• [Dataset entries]
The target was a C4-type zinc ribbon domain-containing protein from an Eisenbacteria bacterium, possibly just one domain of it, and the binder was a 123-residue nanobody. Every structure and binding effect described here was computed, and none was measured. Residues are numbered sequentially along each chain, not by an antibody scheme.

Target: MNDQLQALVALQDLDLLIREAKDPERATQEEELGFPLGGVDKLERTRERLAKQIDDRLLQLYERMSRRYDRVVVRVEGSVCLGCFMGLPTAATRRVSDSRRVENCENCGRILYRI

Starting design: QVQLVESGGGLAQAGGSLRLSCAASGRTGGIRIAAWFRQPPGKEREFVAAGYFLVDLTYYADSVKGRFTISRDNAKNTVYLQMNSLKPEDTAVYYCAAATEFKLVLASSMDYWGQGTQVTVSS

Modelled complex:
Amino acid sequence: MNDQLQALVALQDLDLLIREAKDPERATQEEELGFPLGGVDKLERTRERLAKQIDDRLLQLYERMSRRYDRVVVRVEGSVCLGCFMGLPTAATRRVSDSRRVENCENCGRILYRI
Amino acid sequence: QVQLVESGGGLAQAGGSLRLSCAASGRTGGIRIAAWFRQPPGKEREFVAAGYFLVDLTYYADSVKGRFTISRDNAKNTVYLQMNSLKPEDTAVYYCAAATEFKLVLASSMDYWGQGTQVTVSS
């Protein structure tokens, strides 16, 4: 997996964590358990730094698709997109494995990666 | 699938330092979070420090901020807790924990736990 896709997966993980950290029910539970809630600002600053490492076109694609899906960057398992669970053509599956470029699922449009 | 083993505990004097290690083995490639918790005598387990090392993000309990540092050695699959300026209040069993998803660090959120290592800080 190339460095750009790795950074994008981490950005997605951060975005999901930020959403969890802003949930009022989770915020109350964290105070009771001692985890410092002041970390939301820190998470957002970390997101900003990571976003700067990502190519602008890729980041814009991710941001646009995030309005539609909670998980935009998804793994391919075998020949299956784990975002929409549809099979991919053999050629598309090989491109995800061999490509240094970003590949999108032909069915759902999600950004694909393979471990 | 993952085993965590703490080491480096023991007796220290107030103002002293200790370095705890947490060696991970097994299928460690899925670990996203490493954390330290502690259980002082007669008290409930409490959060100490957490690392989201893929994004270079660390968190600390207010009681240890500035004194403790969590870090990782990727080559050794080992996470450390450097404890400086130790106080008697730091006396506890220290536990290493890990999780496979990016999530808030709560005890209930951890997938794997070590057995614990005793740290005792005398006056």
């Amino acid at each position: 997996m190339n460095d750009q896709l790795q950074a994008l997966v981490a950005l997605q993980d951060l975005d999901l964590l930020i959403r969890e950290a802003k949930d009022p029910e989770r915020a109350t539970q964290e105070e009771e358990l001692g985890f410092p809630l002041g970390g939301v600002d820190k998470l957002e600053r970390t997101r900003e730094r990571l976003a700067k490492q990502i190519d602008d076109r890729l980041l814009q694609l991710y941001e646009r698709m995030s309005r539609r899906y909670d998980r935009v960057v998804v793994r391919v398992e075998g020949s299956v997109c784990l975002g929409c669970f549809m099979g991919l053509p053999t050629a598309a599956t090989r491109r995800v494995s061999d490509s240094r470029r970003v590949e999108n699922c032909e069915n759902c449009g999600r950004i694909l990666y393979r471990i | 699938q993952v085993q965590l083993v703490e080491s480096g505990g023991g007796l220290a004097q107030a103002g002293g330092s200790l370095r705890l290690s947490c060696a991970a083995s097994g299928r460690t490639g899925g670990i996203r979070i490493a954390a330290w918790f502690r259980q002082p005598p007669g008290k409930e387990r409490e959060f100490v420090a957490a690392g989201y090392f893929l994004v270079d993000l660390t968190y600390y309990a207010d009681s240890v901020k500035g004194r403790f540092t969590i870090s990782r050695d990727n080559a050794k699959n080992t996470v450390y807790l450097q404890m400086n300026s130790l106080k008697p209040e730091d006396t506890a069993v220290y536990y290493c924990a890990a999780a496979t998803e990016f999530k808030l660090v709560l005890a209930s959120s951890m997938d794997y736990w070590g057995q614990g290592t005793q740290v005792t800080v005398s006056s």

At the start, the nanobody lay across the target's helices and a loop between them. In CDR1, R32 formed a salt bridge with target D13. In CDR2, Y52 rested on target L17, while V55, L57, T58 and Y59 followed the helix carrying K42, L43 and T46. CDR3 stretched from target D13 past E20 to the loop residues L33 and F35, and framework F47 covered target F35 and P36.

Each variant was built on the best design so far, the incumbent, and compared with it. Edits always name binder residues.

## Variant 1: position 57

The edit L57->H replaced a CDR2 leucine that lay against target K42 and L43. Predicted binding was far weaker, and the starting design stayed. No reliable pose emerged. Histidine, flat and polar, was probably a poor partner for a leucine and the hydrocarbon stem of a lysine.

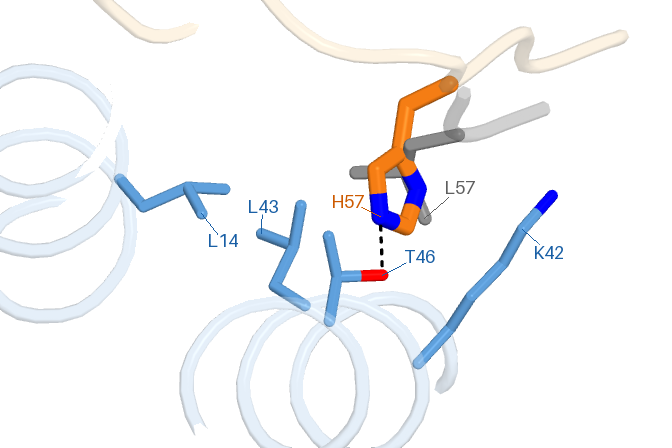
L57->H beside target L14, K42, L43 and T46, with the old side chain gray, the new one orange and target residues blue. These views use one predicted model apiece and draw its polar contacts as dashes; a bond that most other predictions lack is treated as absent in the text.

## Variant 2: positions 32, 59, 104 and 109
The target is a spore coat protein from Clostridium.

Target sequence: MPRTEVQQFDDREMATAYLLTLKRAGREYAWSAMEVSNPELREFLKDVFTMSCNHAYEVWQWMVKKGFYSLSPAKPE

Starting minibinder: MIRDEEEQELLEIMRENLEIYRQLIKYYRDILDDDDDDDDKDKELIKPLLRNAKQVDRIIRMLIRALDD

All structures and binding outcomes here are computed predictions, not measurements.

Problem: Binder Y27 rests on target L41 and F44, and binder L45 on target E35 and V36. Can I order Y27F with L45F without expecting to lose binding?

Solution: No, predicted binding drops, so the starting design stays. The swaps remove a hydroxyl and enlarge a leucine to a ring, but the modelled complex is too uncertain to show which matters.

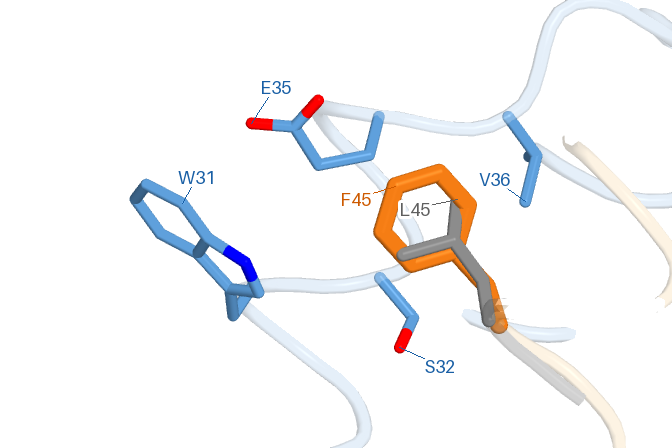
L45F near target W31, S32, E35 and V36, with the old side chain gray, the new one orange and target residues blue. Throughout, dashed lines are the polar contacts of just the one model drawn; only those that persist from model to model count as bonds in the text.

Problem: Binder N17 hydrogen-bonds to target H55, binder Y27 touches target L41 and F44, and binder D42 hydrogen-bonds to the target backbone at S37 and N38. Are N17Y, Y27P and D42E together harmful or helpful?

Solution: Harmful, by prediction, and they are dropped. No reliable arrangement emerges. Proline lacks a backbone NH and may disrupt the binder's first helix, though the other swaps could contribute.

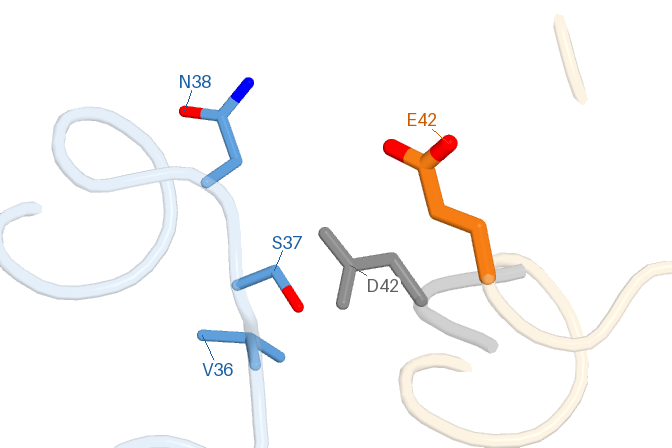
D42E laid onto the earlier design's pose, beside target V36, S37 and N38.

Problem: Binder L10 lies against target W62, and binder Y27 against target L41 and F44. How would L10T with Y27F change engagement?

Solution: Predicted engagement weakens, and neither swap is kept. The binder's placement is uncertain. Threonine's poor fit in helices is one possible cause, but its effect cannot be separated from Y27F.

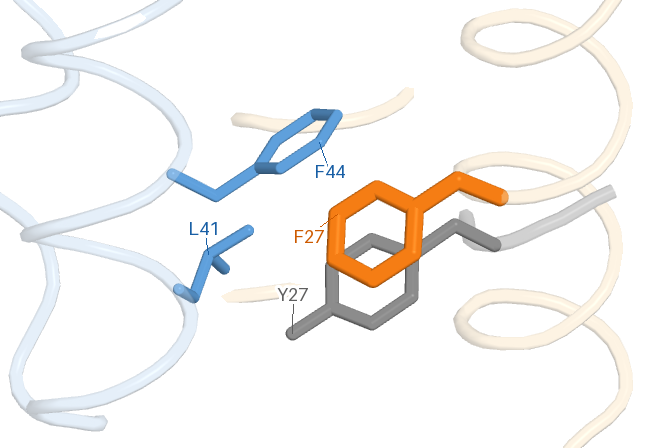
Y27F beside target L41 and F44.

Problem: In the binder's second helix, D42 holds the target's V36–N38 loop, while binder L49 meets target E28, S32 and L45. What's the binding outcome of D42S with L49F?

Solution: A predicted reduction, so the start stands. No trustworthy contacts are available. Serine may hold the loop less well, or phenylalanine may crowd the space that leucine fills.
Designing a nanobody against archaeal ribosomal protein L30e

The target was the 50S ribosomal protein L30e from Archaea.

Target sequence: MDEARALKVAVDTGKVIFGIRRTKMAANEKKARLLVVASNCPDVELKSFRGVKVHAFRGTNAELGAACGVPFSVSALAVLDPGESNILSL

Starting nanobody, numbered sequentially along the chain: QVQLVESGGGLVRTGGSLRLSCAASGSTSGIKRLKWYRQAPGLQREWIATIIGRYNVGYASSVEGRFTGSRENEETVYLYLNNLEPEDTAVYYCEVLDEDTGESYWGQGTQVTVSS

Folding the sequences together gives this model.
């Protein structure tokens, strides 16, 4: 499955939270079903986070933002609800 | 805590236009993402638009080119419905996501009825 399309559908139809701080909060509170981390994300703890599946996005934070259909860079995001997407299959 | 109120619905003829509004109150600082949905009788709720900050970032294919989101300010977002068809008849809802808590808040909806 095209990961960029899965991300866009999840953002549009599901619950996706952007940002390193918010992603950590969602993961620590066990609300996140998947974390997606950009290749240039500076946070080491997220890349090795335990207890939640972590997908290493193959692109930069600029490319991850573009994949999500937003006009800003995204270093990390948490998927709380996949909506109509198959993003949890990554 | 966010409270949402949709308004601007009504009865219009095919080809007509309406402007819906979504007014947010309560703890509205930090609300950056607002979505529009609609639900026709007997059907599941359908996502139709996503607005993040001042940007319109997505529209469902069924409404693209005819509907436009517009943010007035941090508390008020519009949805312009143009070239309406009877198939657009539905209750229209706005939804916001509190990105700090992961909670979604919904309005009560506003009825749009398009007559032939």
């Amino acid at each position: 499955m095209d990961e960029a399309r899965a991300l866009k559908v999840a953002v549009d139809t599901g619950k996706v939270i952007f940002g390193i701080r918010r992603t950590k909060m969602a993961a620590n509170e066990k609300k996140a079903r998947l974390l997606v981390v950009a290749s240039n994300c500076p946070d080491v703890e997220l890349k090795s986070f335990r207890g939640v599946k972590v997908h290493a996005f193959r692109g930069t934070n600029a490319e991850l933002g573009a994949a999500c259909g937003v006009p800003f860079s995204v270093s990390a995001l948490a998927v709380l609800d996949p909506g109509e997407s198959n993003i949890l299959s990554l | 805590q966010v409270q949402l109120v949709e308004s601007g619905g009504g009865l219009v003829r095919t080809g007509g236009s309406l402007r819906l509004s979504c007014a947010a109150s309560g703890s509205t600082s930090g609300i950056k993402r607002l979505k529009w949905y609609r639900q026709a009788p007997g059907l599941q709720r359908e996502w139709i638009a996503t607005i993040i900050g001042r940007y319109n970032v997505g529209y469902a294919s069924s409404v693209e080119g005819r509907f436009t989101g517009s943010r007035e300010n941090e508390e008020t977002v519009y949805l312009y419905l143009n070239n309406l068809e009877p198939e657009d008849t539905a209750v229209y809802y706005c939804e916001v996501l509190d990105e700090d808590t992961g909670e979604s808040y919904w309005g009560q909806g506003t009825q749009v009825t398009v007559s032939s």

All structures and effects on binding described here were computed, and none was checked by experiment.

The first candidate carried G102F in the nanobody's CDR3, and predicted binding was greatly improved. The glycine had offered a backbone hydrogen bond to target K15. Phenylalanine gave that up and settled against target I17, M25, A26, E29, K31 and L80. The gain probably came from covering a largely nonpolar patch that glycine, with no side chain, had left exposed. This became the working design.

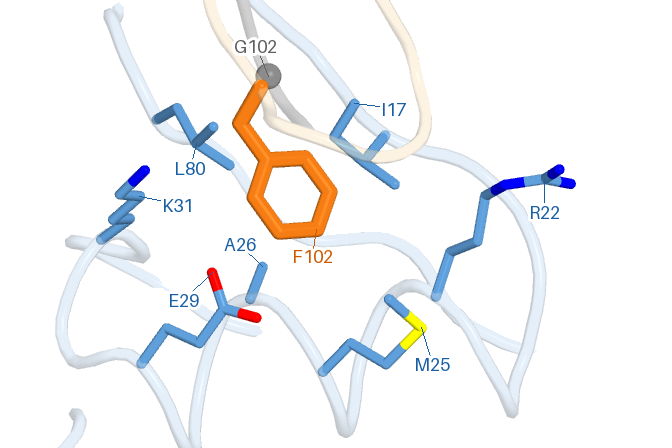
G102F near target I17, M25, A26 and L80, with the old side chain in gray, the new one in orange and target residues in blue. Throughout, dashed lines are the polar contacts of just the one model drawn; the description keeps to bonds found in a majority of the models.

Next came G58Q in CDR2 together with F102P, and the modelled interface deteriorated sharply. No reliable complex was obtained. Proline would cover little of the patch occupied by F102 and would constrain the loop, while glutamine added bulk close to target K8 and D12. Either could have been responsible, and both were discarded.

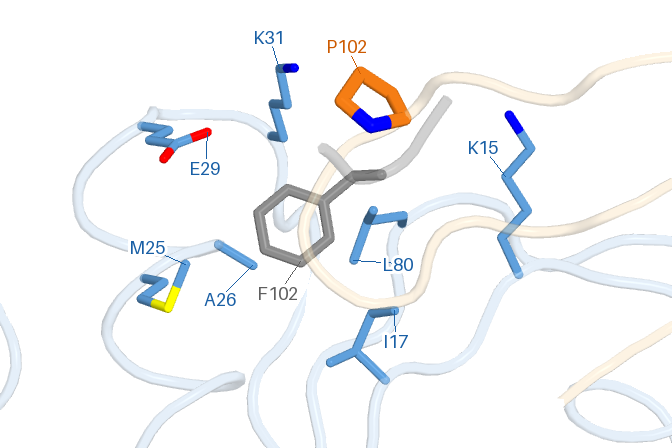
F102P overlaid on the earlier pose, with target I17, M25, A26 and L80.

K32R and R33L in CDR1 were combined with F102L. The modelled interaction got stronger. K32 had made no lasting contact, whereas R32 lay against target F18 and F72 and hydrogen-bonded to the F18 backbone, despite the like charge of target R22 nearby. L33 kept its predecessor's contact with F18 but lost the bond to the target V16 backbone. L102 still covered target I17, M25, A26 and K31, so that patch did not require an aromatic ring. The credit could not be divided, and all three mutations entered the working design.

• [Task objective] Give the count of lines in the records above that hold the string "reliable", and only that count.

• [Worked solution] 3